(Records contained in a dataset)
== == ==
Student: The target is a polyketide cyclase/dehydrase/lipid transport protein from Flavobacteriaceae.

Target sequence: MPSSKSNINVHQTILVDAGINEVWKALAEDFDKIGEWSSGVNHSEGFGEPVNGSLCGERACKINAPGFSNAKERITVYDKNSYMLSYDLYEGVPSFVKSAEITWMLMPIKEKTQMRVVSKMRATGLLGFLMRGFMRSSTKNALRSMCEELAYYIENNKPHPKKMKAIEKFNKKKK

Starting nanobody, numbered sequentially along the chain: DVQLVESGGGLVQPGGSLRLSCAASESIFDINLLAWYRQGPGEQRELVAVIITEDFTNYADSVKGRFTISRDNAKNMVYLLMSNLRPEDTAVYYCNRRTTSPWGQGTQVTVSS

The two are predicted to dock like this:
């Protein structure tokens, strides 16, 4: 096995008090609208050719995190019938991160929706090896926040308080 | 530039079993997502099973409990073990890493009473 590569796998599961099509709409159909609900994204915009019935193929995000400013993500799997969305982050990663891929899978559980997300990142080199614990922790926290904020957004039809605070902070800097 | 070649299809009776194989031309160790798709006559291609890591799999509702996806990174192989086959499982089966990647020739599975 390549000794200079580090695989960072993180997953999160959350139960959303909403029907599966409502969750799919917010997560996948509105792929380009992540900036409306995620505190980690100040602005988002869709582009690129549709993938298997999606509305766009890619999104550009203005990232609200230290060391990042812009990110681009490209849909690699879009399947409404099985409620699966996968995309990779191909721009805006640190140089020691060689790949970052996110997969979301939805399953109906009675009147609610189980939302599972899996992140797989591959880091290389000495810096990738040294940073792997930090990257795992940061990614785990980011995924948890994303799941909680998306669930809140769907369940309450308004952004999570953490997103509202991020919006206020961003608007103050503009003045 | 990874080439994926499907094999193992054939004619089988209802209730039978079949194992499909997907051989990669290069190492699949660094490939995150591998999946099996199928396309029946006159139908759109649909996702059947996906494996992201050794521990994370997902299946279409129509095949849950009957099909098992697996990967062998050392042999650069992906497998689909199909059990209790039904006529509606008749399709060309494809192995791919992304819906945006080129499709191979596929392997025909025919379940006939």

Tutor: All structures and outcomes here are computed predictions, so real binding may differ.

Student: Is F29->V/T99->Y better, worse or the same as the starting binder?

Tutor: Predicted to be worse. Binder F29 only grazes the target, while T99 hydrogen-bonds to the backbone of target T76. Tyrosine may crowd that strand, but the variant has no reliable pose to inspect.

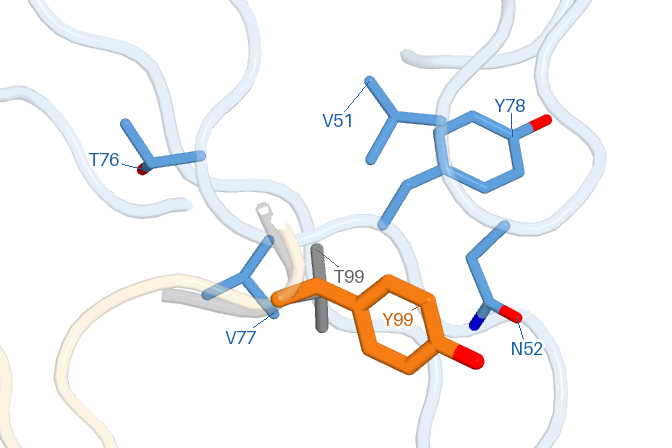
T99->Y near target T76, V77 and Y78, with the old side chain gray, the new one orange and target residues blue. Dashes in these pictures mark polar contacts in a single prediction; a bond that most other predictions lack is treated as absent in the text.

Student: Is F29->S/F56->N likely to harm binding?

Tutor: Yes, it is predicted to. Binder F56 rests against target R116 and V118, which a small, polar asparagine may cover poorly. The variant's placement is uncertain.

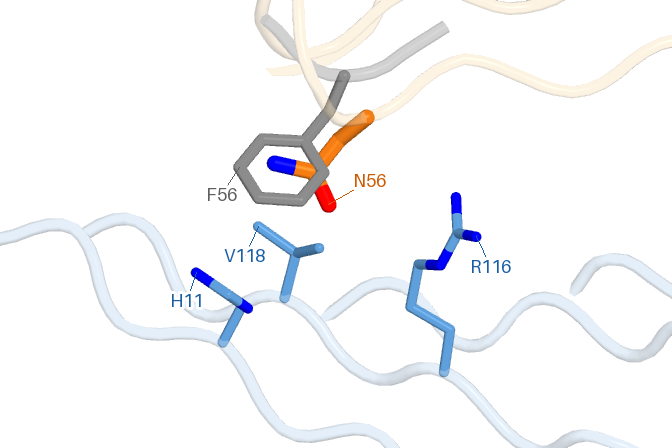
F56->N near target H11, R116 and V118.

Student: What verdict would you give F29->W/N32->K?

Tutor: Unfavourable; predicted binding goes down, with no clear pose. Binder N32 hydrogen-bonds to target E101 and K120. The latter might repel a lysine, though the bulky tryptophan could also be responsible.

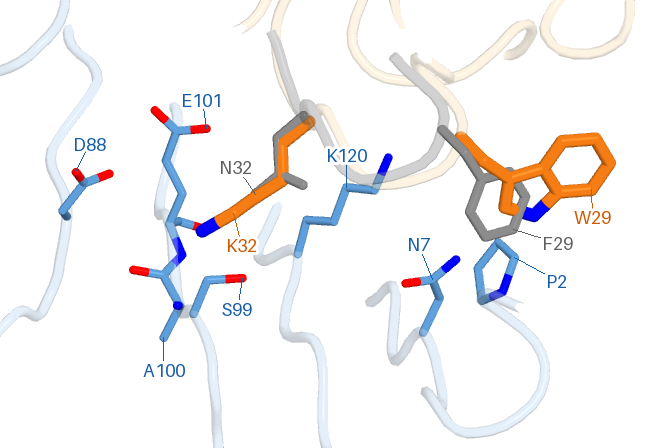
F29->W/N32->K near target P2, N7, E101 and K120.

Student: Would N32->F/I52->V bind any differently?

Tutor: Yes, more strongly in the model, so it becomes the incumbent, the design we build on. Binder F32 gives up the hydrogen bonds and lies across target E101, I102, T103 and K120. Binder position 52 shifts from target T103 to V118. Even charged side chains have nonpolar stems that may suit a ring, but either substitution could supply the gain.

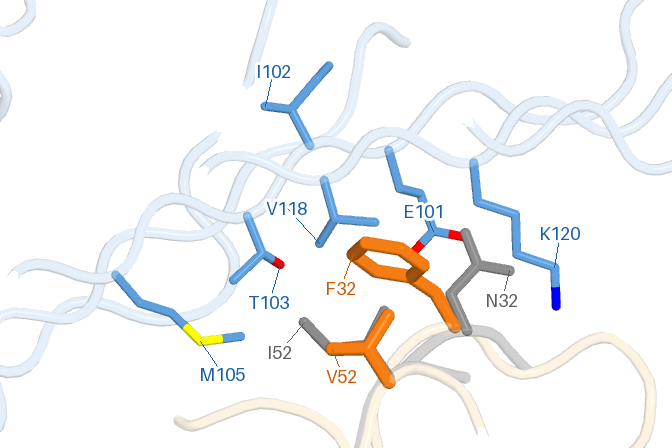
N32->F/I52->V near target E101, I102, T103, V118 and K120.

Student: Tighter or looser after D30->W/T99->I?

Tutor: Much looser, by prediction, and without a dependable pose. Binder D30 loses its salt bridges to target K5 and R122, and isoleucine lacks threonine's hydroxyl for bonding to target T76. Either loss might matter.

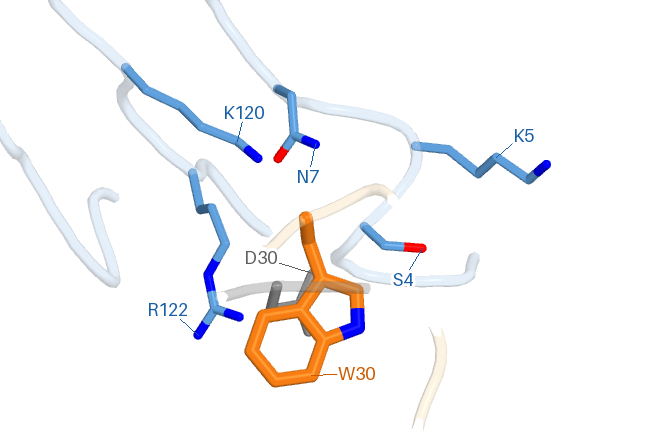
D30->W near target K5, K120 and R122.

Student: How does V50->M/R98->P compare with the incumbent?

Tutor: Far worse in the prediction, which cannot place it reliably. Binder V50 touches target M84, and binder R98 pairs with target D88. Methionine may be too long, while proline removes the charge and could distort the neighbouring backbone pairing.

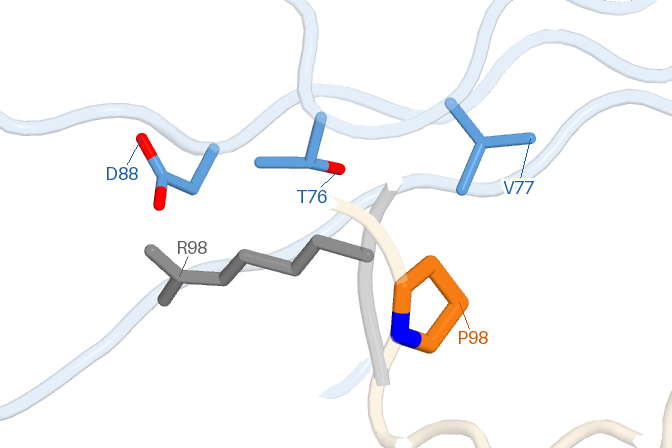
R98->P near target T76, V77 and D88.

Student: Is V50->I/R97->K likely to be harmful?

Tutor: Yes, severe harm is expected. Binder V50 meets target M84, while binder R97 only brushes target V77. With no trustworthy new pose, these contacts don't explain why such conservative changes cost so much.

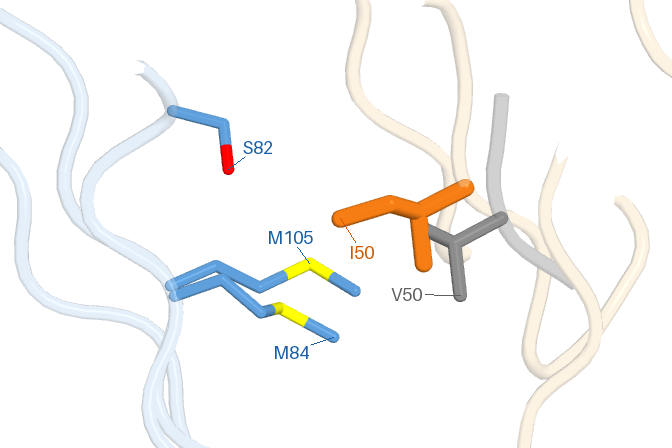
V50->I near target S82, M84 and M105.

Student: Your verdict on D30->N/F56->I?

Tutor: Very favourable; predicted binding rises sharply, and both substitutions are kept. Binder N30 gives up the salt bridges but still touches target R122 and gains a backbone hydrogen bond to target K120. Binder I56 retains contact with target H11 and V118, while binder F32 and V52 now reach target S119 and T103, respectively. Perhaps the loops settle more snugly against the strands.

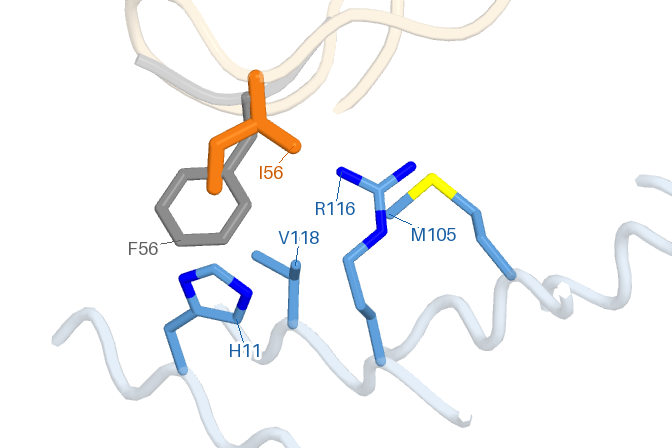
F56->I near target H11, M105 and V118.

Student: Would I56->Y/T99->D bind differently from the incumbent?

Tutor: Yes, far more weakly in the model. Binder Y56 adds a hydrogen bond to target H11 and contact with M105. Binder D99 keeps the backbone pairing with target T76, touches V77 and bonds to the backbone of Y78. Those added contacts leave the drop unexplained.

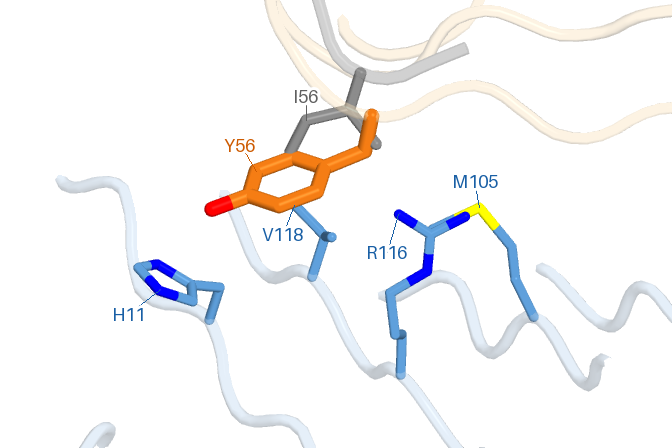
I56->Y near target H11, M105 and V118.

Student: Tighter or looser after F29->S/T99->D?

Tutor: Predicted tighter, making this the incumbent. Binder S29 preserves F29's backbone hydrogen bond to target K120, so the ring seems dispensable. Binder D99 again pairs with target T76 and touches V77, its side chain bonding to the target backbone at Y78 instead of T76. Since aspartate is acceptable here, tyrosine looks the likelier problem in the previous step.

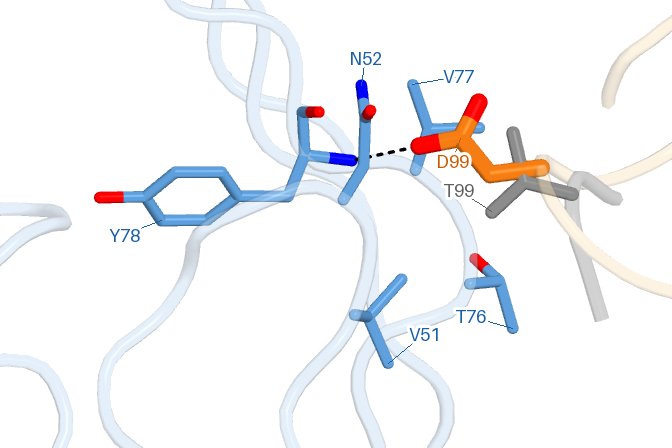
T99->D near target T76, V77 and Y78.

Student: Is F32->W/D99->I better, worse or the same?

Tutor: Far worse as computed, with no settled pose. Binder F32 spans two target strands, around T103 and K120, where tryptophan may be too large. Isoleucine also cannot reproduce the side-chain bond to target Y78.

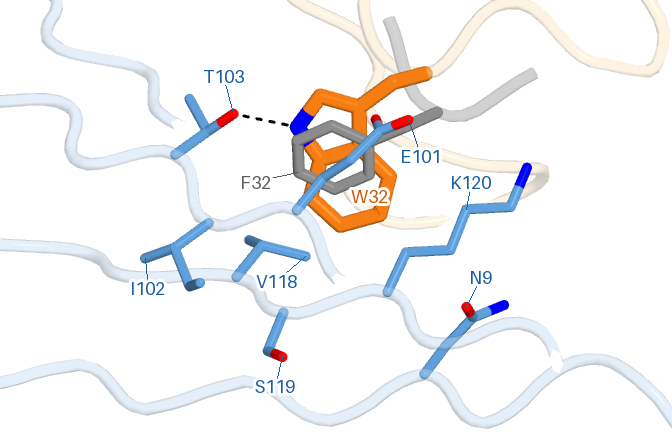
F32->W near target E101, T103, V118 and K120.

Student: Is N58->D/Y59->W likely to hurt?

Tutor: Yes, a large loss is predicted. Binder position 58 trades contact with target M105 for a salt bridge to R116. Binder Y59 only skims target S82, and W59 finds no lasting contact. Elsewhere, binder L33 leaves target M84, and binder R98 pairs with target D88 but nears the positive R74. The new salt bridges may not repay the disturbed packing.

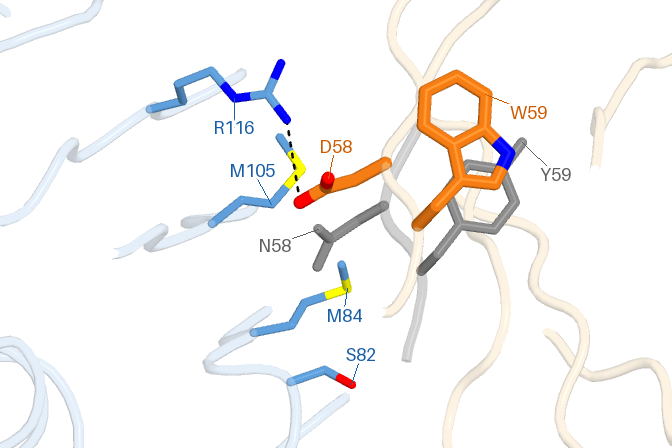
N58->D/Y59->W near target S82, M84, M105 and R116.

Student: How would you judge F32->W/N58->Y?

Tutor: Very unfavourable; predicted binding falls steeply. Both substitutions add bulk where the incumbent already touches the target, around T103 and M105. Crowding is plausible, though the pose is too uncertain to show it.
== == ==
_AIM OF THE EXERCISE_: Starting at the line containing "T99->D near target T76, V77 and Y78.", output every remaining line of the records above exactly, the last one included. Nothing else belongs in the output, and no pictures either.

_WRITTEN RESPONSE_:
T99->D near target T76, V77 and Y78.

Student: Is F32->W/D99->I better, worse or the same?

Tutor: Far worse as computed, with no settled pose. Binder F32 spans two target strands, around T103 and K120, where tryptophan may be too large. Isoleucine also cannot reproduce the side-chain bond to target Y78.

F32->W near target E101, T103, V118 and K120.

Student: Is N58->D/Y59->W likely to hurt?

Tutor: Yes, a large loss is predicted. Binder position 58 trades contact with target M105 for a salt bridge to R116. Binder Y59 only skims target S82, and W59 finds no lasting contact. Elsewhere, binder L33 leaves target M84, and binder R98 pairs with target D88 but nears the positive R74. The new salt bridges may not repay the disturbed packing.

N58->D/Y59->W near target S82, M84, M105 and R116.

Student: How would you judge F32->W/N58->Y?

Tutor: Very unfavourable; predicted binding falls steeply. Both substitutions add bulk where the incumbent already touches the target, around T103 and M105. Crowding is plausible, though the pose is too uncertain to show it.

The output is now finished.